> [Work to be completed] Count the lines in the records below that contain the word "domain", and give that figure alone.

> [Provided information]
= = = = = = =
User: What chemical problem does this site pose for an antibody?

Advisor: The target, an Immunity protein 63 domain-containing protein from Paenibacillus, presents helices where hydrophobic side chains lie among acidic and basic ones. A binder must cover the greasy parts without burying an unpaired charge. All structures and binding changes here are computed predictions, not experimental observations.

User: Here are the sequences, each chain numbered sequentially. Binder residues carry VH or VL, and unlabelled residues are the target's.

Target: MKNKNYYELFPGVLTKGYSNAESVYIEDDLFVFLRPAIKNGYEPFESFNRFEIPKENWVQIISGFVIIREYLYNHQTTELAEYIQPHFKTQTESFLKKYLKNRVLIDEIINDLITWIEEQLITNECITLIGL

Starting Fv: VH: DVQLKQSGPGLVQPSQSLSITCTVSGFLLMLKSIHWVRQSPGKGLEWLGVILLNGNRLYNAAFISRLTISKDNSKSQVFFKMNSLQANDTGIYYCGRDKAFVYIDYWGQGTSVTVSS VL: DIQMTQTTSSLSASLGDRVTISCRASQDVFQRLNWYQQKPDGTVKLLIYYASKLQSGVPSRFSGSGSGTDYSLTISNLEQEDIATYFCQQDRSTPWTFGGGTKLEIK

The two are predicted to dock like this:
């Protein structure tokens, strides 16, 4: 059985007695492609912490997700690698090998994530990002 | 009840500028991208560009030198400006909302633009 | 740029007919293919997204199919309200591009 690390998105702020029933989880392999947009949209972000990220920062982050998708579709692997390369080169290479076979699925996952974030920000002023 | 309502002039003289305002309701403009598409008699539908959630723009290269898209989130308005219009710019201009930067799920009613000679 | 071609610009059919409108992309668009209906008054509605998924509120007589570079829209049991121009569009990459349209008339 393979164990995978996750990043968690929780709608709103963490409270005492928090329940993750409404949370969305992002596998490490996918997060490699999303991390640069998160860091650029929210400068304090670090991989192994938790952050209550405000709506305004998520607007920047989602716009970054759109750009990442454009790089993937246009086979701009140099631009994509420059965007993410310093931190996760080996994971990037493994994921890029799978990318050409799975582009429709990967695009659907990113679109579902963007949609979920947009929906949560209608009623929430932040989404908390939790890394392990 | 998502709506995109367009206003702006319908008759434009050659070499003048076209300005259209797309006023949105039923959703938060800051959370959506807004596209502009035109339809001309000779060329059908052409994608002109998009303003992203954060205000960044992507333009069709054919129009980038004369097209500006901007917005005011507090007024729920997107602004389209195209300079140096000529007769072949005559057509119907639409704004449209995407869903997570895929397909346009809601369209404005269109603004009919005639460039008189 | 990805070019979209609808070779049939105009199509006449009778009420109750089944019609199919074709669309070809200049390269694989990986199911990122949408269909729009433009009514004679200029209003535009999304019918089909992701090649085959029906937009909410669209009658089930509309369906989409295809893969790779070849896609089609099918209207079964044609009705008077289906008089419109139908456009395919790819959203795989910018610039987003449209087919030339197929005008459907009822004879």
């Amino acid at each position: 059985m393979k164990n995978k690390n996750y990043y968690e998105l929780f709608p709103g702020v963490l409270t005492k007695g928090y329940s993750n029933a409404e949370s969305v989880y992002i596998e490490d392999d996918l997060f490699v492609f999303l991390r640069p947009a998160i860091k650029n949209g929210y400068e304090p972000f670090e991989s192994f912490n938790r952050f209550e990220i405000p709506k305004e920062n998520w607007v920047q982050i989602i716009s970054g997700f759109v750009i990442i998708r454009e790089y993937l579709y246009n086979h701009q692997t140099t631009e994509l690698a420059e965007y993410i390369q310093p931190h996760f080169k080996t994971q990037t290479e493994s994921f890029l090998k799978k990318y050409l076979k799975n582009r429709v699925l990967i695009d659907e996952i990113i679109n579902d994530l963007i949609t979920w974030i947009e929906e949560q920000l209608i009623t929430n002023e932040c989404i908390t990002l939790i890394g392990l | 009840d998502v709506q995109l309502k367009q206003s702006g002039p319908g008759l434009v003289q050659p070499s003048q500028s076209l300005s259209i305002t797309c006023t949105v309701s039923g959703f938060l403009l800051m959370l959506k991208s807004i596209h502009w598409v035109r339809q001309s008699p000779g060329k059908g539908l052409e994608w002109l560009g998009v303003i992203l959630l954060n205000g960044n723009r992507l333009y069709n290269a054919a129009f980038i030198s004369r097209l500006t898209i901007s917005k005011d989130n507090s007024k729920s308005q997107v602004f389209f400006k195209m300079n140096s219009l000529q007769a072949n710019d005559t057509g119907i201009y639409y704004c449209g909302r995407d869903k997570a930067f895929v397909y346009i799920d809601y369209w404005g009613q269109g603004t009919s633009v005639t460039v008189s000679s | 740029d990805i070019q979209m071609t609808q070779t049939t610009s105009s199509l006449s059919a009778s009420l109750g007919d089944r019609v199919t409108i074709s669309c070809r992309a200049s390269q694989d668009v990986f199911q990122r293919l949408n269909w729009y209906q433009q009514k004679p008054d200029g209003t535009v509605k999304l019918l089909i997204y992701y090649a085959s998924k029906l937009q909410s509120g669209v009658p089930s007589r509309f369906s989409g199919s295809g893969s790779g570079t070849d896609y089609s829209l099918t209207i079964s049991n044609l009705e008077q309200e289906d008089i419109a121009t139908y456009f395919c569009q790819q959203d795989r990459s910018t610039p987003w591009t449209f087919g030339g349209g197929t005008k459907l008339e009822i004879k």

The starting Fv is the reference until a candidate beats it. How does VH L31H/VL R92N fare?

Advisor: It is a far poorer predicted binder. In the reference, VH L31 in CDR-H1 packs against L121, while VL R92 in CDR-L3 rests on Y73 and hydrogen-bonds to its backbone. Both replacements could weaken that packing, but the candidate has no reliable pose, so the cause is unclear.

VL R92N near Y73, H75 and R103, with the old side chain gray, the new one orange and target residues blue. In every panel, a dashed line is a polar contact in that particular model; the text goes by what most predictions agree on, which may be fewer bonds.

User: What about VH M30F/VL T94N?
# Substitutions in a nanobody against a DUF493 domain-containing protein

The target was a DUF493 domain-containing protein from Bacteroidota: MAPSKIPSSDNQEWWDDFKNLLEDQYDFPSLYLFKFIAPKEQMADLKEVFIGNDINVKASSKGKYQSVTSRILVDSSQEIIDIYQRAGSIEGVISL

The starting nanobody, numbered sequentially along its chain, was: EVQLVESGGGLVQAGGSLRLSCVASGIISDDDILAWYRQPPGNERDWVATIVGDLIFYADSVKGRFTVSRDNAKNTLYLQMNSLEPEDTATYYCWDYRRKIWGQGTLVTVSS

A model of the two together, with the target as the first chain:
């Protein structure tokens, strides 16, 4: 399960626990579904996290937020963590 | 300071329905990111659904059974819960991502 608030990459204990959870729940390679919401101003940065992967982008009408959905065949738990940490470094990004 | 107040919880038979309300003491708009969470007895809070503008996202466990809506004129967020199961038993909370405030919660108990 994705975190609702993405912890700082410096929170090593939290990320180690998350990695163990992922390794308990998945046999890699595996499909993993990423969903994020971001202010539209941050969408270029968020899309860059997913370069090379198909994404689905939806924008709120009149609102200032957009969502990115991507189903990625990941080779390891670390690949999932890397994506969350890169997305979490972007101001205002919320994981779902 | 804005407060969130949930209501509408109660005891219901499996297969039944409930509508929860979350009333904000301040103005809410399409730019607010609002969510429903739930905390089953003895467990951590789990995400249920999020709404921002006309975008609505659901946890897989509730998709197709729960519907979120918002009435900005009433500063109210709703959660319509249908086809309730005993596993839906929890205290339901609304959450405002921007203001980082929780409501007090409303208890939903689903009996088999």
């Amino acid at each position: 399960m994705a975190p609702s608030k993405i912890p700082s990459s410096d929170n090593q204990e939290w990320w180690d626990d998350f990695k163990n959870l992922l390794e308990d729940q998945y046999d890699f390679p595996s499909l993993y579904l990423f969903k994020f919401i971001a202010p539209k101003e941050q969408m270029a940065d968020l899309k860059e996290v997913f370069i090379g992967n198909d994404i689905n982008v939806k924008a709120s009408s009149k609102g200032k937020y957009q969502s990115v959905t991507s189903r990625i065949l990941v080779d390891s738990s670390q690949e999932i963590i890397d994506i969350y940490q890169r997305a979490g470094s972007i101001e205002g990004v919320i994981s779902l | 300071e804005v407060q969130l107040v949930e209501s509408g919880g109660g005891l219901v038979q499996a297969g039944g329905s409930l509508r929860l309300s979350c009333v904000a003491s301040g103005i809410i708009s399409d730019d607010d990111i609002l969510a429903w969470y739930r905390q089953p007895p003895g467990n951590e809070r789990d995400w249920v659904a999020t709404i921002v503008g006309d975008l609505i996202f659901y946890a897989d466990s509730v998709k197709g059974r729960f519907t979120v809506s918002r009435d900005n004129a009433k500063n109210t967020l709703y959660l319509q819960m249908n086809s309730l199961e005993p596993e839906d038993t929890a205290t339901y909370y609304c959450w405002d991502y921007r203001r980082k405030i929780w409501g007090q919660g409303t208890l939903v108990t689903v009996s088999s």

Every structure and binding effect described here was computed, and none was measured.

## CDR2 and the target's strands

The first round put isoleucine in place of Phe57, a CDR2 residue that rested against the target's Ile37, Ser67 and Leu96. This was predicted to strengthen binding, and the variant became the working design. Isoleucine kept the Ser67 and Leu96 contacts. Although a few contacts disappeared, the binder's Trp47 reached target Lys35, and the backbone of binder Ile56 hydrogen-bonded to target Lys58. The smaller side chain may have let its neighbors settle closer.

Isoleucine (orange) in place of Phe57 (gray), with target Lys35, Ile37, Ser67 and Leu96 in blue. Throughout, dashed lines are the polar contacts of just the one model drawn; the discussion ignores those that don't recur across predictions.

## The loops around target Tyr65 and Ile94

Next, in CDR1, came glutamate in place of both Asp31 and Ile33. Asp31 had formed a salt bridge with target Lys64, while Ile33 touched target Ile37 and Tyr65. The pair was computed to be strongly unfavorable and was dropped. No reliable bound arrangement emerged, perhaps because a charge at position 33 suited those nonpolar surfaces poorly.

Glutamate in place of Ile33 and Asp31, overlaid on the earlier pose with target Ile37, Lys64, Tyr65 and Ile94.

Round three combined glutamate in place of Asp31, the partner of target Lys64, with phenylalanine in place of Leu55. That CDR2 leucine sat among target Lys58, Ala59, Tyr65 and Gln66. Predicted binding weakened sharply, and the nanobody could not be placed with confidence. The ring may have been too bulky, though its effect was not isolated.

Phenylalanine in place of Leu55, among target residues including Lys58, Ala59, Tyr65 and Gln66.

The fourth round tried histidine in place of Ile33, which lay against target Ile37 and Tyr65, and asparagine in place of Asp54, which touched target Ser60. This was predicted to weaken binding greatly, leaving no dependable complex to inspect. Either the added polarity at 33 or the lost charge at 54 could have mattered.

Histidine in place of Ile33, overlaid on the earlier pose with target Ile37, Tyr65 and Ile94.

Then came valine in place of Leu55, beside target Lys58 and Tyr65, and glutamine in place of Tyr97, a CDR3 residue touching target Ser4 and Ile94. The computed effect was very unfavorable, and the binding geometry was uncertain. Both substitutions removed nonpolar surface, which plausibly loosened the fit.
= = = = = = =
> [Completed task] 3